=== THE PROBLEM ===
Scan the entries below, and for each line that includes the word "some", make a copy.

BEGIN EXCERPTED RECORDS

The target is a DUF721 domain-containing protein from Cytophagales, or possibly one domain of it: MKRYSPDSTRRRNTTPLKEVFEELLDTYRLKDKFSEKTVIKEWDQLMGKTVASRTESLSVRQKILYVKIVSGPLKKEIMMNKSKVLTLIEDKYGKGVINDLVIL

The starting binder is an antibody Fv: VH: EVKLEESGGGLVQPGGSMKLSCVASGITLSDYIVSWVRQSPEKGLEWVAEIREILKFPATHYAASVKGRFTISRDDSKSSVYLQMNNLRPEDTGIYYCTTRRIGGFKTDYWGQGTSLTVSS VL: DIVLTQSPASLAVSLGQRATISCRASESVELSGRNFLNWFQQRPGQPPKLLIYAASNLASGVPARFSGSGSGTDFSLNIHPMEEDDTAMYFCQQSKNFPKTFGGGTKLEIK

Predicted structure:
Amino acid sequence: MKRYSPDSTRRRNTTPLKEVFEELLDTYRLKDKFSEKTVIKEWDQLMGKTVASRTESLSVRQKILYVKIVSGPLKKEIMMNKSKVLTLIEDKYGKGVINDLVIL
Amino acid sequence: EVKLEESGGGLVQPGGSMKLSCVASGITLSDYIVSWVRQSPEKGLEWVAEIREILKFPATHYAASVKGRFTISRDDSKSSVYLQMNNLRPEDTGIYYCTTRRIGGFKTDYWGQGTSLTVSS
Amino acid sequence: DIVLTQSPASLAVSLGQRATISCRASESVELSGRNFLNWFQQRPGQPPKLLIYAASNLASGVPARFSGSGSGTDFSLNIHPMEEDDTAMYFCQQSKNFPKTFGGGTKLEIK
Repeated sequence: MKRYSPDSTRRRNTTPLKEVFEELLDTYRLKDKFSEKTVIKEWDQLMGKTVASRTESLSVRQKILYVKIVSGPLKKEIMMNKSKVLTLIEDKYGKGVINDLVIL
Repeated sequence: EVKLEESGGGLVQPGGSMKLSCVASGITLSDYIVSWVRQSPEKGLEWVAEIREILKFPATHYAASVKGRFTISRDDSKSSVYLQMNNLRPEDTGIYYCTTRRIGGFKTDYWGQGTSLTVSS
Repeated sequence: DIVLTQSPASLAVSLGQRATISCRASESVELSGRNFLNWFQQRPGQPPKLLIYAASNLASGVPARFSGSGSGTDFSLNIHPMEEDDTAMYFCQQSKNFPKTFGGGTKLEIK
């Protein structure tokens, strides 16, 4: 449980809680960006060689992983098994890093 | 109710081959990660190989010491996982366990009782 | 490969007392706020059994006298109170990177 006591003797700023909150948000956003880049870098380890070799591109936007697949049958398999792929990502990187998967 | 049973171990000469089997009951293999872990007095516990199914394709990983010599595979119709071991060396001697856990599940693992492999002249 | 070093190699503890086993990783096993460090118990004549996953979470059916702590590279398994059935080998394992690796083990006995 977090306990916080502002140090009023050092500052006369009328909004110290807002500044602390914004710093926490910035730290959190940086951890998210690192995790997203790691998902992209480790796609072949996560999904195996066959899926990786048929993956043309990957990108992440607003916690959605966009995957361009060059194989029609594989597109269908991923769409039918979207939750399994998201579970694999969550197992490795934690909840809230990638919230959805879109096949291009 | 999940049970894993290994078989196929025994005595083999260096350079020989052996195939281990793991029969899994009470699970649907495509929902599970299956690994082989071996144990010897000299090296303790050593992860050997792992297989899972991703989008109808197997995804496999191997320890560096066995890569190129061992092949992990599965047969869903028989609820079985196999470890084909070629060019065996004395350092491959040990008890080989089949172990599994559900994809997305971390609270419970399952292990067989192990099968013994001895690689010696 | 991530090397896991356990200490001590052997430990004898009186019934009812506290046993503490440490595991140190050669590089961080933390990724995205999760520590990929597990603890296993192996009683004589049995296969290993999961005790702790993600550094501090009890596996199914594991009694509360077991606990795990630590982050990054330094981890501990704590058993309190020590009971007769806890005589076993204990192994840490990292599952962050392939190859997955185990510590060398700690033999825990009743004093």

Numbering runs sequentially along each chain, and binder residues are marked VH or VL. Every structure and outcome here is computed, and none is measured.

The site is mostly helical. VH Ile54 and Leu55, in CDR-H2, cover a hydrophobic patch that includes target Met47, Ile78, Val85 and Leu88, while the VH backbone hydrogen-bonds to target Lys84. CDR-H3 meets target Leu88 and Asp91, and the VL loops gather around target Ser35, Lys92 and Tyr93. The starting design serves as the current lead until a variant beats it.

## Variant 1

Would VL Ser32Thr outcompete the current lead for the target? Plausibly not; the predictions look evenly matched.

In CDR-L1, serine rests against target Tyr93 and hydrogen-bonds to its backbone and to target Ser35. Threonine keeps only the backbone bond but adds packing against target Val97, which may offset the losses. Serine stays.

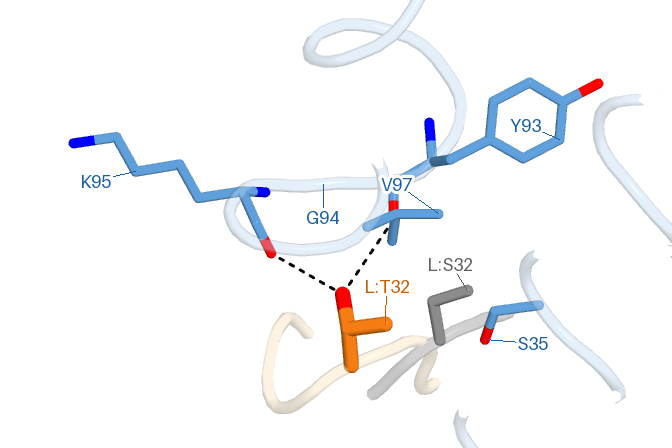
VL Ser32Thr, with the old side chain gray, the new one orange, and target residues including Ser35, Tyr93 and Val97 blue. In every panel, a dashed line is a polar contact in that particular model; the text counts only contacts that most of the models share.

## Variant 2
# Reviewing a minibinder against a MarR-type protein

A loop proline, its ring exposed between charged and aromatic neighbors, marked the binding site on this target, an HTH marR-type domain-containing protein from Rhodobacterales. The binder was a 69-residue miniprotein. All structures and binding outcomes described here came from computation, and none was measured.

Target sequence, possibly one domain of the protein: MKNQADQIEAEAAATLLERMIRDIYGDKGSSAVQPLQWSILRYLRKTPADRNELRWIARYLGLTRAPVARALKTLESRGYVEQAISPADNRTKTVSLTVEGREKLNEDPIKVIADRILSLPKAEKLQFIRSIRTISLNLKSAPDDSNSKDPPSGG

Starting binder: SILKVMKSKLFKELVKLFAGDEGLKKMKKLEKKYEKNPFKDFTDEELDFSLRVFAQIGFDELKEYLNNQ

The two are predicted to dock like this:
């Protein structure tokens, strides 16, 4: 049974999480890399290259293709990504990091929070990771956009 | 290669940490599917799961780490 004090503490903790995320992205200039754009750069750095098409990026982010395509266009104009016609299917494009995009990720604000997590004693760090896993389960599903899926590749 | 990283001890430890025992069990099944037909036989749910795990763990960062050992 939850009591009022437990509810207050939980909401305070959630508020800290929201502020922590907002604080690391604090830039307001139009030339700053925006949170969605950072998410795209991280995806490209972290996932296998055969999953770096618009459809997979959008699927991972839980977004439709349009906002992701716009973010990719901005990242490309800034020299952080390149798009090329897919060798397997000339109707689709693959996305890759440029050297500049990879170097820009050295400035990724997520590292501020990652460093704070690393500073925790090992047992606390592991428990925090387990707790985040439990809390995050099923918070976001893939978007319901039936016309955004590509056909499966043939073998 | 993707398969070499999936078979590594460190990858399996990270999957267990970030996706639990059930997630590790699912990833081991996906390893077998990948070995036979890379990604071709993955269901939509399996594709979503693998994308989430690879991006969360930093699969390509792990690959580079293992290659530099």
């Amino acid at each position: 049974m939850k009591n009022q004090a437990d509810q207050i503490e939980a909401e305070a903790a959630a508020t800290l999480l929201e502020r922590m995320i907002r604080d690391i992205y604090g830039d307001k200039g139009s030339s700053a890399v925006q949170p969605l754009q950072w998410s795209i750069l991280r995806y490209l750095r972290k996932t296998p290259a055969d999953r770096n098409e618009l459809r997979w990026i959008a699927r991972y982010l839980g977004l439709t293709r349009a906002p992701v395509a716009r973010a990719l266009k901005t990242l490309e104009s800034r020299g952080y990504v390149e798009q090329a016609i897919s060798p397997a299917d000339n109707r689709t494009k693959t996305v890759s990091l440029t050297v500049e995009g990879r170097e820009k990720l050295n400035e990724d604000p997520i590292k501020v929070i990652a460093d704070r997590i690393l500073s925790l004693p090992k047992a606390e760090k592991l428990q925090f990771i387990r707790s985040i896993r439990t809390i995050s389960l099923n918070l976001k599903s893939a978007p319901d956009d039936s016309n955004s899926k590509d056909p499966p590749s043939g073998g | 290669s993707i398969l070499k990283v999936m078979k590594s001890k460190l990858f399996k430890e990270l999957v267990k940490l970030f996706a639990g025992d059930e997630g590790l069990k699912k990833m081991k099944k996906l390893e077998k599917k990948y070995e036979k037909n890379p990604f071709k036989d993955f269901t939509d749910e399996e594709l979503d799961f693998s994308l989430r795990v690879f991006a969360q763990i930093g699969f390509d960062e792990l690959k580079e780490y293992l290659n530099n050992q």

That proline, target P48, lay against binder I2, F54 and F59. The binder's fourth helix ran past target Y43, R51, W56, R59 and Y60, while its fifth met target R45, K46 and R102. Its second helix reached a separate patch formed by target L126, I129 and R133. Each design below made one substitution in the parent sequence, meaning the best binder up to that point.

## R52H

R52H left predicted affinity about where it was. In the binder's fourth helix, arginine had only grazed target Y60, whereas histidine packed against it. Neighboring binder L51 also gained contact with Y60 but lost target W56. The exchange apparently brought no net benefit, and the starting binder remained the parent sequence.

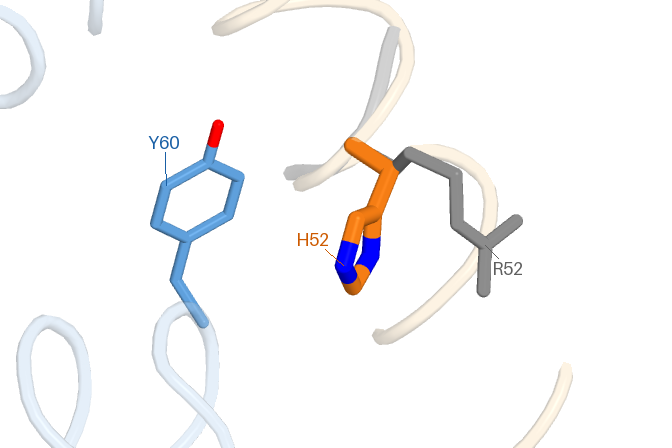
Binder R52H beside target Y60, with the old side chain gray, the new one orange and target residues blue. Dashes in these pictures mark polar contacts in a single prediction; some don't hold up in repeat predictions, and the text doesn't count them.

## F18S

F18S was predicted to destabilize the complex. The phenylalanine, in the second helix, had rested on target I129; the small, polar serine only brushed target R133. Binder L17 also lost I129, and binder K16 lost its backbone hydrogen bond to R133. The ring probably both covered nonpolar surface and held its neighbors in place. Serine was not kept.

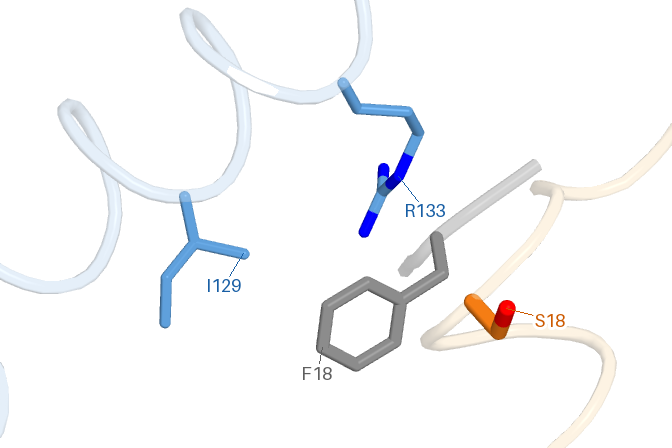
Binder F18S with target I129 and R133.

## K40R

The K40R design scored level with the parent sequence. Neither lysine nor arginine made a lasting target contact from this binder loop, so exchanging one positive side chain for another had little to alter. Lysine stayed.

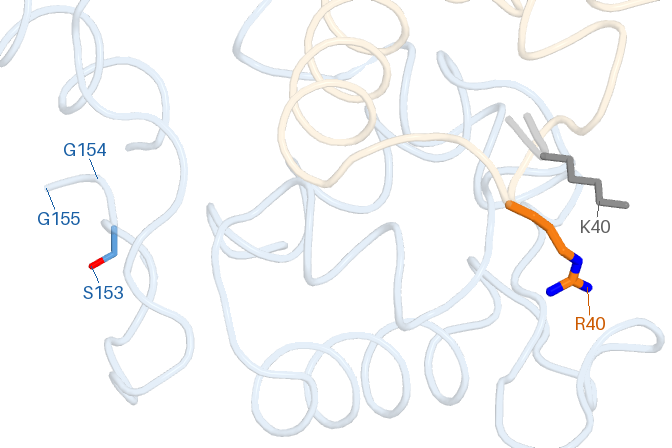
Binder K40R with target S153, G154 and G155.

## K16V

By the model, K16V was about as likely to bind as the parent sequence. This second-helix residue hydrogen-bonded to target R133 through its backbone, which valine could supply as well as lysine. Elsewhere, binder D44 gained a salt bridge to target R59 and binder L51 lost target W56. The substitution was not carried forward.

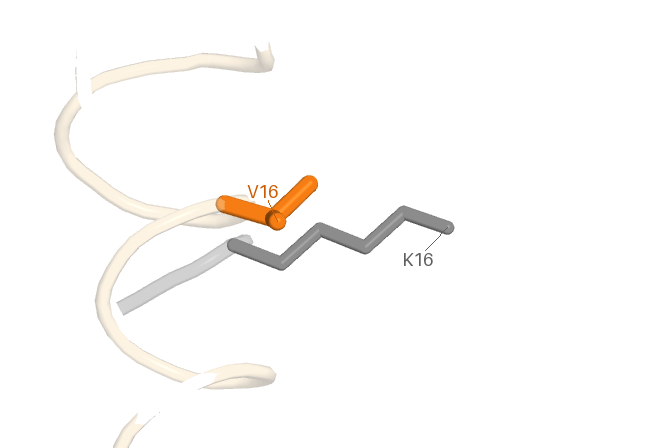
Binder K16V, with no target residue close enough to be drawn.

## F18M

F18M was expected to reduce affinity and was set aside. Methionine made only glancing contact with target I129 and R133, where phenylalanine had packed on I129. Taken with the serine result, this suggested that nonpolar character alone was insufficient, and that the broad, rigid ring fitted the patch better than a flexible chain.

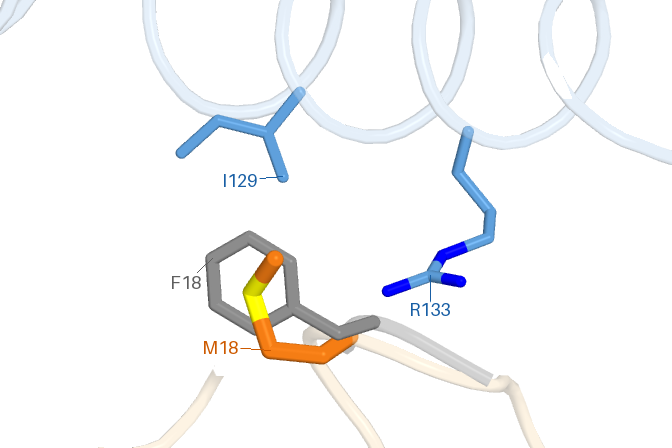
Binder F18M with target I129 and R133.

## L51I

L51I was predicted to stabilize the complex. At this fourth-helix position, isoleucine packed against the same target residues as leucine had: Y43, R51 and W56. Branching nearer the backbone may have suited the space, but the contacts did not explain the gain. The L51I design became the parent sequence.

END EXCERPTED RECORDS
BEGIN EXCERPTED RECORDS

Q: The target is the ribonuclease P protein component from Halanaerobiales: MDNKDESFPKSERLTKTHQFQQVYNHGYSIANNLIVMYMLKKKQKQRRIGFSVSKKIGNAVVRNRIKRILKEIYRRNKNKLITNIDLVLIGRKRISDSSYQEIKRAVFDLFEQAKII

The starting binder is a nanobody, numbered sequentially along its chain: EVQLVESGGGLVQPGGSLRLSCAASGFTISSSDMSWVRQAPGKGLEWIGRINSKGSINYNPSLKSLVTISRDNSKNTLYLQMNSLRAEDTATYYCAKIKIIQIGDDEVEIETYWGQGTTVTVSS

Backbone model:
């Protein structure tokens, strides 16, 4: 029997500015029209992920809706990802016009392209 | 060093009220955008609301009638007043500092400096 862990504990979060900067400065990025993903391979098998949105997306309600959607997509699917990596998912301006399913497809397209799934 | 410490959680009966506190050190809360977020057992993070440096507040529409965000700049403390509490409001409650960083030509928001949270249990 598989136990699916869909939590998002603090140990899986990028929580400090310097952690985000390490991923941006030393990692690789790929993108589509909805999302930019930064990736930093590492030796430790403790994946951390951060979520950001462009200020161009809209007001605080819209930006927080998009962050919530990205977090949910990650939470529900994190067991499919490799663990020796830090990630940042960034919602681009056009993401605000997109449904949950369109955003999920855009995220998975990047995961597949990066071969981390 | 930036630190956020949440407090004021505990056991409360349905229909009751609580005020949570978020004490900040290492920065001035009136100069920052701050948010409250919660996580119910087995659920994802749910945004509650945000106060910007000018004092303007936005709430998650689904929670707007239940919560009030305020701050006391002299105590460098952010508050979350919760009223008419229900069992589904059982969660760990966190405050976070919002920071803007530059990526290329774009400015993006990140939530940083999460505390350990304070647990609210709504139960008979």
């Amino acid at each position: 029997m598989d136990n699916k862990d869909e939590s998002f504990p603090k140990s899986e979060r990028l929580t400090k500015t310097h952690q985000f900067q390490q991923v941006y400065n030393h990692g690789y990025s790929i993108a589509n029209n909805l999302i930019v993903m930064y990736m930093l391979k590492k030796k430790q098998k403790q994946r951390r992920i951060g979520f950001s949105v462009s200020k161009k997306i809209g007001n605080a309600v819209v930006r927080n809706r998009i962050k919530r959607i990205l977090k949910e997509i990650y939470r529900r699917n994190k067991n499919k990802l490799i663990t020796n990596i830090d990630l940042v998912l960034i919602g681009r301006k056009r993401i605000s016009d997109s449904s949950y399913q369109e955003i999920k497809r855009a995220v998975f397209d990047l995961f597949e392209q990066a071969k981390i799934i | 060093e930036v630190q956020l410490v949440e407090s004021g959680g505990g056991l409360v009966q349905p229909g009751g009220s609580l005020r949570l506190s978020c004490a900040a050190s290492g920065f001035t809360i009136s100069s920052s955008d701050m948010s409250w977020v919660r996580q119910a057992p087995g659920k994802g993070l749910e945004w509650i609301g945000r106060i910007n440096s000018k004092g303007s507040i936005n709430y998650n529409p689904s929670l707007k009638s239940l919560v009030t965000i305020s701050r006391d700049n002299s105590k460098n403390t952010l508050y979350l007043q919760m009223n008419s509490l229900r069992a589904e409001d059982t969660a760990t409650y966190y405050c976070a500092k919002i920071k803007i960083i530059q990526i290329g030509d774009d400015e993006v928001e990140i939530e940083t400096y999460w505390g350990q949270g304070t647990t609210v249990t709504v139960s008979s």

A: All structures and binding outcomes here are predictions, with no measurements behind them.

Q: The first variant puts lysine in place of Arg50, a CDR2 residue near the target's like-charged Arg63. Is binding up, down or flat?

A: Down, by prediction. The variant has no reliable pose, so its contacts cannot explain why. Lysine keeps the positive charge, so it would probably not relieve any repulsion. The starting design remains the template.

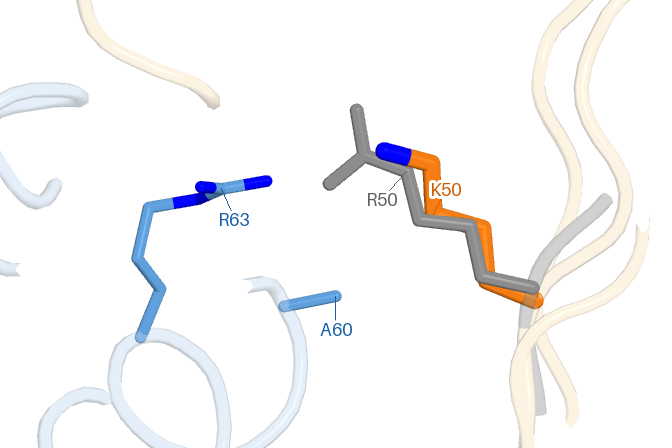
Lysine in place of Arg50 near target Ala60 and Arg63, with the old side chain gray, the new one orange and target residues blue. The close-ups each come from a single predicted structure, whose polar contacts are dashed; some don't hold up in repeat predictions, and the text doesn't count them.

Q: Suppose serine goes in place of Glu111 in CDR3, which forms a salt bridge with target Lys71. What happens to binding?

END EXCERPTED RECORDS
BEGIN EXCERPTED RECORDS

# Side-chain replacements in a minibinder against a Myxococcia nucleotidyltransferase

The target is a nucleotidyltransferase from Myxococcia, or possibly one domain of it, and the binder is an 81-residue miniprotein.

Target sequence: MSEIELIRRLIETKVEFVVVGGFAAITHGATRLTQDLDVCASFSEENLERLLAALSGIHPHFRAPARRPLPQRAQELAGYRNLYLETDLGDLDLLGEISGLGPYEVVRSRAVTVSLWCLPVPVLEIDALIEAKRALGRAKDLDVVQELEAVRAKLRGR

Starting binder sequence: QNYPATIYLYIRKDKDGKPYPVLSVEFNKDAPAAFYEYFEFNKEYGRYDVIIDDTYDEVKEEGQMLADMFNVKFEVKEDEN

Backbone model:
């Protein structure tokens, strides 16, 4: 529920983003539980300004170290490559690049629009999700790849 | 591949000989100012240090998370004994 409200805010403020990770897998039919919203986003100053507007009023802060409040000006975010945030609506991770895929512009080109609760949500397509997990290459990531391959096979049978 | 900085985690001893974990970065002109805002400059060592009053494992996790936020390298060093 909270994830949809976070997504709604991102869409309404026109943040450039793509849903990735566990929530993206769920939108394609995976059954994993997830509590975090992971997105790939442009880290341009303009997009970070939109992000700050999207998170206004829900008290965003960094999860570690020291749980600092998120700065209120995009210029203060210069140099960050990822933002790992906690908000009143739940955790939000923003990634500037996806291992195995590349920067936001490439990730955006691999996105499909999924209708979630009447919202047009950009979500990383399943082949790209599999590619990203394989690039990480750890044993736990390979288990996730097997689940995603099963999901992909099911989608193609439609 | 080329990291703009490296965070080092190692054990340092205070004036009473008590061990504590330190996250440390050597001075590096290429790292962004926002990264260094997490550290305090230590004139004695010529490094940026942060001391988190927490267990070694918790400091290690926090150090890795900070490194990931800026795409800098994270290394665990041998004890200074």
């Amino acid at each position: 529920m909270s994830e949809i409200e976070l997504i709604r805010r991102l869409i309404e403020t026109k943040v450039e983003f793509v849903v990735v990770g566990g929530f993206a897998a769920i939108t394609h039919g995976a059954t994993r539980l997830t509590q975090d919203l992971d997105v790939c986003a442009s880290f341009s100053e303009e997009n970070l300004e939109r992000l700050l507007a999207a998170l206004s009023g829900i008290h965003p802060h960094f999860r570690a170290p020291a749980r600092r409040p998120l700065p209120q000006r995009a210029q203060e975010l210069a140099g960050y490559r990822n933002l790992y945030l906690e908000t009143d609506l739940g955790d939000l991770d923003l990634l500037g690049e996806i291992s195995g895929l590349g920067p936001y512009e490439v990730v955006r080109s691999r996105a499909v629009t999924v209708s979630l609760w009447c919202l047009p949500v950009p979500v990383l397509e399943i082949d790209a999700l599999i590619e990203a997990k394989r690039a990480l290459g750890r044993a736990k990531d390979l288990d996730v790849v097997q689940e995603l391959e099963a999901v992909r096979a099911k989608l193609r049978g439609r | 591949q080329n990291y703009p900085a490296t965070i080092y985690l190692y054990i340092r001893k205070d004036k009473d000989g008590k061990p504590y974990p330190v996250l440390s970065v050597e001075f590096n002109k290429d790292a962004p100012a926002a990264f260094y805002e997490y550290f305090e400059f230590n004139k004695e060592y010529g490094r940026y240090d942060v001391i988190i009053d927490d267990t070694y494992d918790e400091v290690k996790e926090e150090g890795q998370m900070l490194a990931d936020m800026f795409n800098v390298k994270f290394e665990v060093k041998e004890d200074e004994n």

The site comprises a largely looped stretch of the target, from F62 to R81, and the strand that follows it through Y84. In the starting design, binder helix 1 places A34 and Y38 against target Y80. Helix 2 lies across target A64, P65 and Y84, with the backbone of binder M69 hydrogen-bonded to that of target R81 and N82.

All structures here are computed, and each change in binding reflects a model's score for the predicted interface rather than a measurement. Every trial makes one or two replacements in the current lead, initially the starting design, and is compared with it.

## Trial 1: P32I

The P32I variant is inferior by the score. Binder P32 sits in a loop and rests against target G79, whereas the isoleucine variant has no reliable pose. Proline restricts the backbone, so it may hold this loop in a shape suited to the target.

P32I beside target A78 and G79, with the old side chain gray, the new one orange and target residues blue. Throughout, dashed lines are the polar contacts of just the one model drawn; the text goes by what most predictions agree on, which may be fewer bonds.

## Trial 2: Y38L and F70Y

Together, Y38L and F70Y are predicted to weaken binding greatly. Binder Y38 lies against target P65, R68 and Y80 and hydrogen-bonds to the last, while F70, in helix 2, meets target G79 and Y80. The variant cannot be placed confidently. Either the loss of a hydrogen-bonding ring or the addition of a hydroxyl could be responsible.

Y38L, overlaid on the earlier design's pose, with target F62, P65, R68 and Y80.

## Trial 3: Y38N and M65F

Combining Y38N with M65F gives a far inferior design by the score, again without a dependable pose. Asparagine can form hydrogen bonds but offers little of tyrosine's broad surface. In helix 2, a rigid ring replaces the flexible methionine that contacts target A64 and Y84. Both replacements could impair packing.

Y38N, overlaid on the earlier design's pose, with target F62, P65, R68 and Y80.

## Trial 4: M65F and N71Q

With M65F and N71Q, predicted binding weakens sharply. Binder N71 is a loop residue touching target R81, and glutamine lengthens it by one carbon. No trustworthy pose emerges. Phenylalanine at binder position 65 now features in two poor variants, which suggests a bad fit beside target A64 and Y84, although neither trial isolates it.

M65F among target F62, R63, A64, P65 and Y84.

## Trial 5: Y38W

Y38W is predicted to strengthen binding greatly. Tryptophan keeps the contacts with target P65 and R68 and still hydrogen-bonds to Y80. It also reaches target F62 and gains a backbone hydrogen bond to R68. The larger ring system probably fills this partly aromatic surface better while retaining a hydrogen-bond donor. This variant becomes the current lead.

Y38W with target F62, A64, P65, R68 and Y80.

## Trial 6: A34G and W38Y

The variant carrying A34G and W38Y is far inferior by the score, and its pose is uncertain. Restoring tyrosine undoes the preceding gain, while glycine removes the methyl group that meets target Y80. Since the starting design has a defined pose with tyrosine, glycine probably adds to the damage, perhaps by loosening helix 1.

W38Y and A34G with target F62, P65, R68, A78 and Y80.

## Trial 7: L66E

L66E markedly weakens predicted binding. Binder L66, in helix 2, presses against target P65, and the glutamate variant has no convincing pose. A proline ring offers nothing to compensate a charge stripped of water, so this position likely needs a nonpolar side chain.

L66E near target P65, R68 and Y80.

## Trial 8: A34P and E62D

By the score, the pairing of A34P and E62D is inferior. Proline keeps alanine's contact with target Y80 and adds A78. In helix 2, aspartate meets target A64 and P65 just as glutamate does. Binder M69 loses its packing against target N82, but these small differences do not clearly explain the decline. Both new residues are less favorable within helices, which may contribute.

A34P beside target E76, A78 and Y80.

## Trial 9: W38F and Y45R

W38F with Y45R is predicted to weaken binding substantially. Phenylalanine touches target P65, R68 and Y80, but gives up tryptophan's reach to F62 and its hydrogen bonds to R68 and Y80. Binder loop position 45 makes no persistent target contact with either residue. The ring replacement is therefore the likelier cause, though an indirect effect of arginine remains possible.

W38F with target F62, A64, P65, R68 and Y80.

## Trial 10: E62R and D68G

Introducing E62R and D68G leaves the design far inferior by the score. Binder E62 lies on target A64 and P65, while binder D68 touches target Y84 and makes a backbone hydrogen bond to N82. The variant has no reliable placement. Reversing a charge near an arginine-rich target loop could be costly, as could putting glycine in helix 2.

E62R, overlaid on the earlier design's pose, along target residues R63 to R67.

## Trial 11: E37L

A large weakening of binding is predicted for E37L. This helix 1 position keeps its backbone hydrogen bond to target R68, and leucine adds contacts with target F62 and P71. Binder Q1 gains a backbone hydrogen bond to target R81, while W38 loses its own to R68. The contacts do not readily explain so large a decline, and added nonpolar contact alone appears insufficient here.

END EXCERPTED RECORDS

=== ANSWER SPACE ===
Binder R52H beside target Y60, with the old side chain gray, the new one orange and target residues blue. Dashes in these pictures mark polar contacts in a single prediction; some don't hold up in repeat predictions, and the text doesn't count them.
Lysine in place of Arg50 near target Ala60 and Arg63, with the old side chain gray, the new one orange and target residues blue. The close-ups each come from a single predicted structure, whose polar contacts are dashed; some don't hold up in repeat predictions, and the text doesn't count them.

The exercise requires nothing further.